A Caserta un conclave con gli occhi indietro

A Caserta è accaduto un fatto significativo, ma non riguarda misure del governo. Su quel piano non è avvenuto nulla. Il mutamento è avvenuto nel linguaggio politico; ed è stata la rinuncia di Fassino all'annuncio della «fase due» e di Rutelli alla pretesa di guidare un piano di liberalizzazioni. «Fase due» voleva dire mettere alle spalle la Finanziaria delle tasse e aprire la via delle riforme, le liberalizzazioni erano viste come il contenuto delle riforme. Il risultato politico è stata quindi la negazione della distinzione tra riformisti e antagonisti e l'indicazione dell'unità politica del governo come se esso fosse diventato un partito che supera le diversità politiche interne.
Non a caso sono seguite le dimissioni di esponenti «riformisti» come Nicola Rossi, gli abbandoni di Pino Calderola e di Franco De Benedetti, cioè di coloro che avevano dato il loro assenso alle riforme in senso specifico, cioè al cambiamento del sistema fiscale e dello Stato sociale. Nessun Paese europeo ha risposto alla globalizzazione e alla competitività che essa poneva tra i vari Paesi aumentando le tasse ai livelli medio, medio alti e alti: e nessuno ha evitato la riforma delle pensioni.
In Europa chi si oppone a queste misure è fuori dalla sinistra di governo.

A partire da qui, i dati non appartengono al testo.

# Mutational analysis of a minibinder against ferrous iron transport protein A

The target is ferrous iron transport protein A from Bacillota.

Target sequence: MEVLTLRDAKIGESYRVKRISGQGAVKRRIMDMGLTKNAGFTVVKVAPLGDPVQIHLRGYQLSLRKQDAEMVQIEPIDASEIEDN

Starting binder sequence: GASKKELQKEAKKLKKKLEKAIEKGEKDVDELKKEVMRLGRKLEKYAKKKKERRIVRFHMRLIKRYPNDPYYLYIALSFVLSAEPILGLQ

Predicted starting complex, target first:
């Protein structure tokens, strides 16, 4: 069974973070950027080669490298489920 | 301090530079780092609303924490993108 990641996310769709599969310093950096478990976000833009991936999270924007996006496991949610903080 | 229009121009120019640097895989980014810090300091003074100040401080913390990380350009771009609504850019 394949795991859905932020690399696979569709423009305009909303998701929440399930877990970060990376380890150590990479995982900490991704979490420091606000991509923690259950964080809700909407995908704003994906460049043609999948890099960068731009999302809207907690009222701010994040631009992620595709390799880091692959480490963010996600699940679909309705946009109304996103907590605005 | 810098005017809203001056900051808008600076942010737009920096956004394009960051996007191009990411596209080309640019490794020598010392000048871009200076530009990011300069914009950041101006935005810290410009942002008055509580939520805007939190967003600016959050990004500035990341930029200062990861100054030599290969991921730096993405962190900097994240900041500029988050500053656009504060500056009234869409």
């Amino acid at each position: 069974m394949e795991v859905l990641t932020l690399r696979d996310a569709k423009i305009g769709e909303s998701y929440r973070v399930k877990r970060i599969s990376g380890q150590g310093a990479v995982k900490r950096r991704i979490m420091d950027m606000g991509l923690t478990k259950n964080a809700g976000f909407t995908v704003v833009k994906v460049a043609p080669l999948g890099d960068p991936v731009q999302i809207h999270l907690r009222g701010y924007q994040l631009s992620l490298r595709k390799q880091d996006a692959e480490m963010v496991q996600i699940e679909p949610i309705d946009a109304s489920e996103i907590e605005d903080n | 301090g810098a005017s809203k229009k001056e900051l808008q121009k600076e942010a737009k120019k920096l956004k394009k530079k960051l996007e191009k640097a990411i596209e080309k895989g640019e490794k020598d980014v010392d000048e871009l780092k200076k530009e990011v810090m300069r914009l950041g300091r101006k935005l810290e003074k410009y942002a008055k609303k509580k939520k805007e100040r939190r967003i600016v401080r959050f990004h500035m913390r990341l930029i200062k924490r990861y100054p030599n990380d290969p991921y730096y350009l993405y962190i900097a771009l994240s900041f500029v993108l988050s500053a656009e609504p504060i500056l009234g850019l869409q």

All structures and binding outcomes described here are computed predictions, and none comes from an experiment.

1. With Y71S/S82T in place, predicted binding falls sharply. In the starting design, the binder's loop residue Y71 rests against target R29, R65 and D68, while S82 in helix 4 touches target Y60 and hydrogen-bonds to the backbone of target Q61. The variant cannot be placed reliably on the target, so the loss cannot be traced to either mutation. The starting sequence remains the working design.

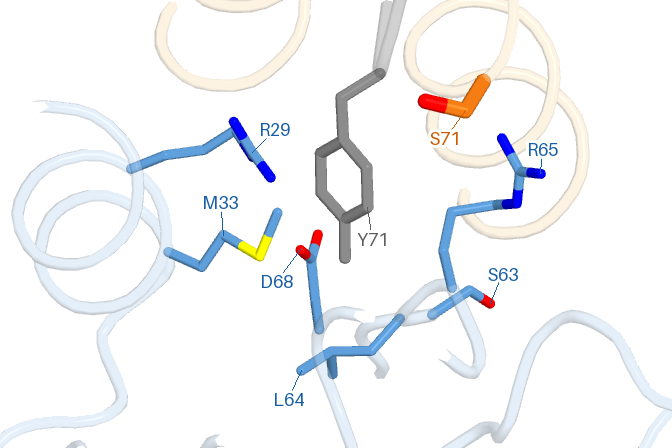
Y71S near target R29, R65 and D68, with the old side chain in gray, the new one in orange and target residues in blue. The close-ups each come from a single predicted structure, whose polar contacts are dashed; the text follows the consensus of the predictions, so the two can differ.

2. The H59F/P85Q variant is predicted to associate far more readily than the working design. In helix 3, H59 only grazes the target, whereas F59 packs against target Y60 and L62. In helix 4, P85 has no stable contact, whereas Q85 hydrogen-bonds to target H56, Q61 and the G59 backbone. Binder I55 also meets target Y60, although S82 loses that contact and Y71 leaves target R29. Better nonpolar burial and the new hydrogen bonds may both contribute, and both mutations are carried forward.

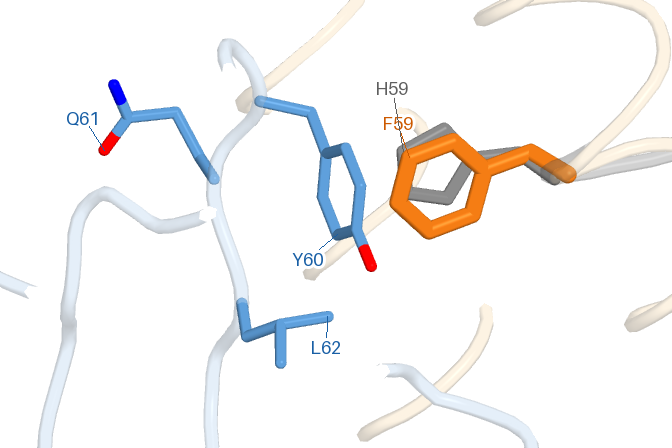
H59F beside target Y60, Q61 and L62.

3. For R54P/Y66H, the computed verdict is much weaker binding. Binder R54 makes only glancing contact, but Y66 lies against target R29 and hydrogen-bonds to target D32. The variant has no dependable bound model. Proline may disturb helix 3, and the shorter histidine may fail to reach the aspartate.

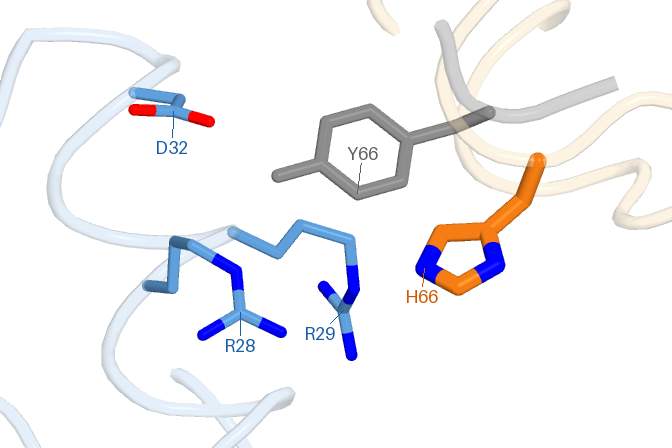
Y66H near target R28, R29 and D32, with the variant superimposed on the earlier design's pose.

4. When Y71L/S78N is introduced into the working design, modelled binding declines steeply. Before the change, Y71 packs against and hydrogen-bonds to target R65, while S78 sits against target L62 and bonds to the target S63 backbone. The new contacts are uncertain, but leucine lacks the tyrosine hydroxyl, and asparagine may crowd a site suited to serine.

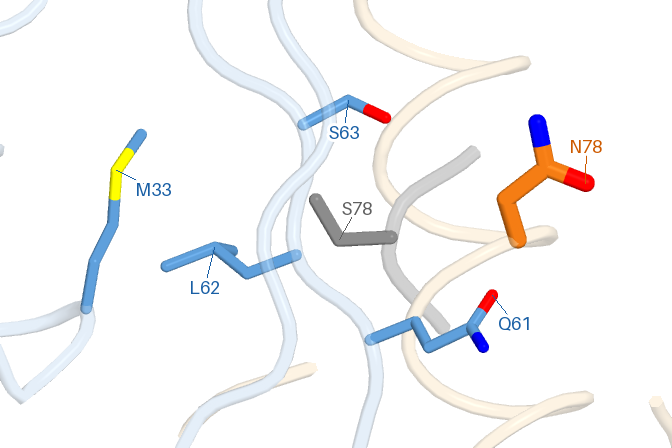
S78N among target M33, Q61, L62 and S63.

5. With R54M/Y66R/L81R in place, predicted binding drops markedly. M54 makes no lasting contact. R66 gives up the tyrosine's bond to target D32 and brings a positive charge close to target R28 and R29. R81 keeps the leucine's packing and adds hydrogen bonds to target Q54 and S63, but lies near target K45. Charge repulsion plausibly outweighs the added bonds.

Michele Salvati ha definito la posizione di Rifondazione Comunista come «tradizionalista»: ed è l'aggettivo esatto, non a caso essa è, quasi ovunque in Europa, ma soprattutto in Italia, una scelta sindacale, che tutela cioè i lavoratori iscritti al sindacato. E proprio il sindacato organizzato nei tempi della piena occupazione è la vera forza di conservazione di un sistema superato.
Bertinotti ha scelto di cambiare linea nel passaggio da partito di opposizione a partito di governo, ha scelto di essere una cosa ben diversa dal «movimento dei movimenti», che aveva cercato di essere nei primi anni duemila un partito organo di un movimento internazionale.
Scegliendo di andare al governo, ha mantenuto una linea di pressione in sostegno di tutti gli interessi sociali che attendono un riconoscimento pubblico, ma soprattutto dei sindacati e degli interessi da essi rappresentati. Inoltre ha scelto una linea internazionale che rappresenta l'opposizione all'America, oggi emergente nel mondo e che ha conquistato l'America latina.
Rifondazione riprende i temi tradizionali della sinistra europea e italiana: l'intervento pubblico, il sostegno ai sindacati, l'assistenza sociale. Ha cioè creato una sinistra che corrisponde del tutto a quella che è stata la linea della sinistra in Italia dalle origini della Repubblica. Si è collocato all'interno del sistema sociale esprimendo la continuità con la tradizione; e per questo ha elaborato l'unico linguaggio che comprenda la sinistra in quanto sinistra e sia quindi capace di dare a questo sentimento una identità politica. È al riguardo interessante la posizione di D'Alema. Oggi sostiene che la differenza tra la sinistra radicale e la sinistra riformista falsa la realtà. In un congresso del Ds, D'Alema aveva detto che il sindacato era la forza più conservatrice esistente in Italia suscitando l'ira di Cofferati. Oggi la sua politica estera è fatta in modo da ottenere, in ogni suo aspetto, compreso quello militare, le posizioni di Rifondazione. Ne viene il fatto che Rifondazione sposa tutte le posizioni che furono del Pci, omettendo soltanto la fedeltà sovietica. È quindi divenuta una forza di riferimento della cultura politica dei Ds. È difficile che il tema delle liberalizzazioni susciti interessi a sinistra.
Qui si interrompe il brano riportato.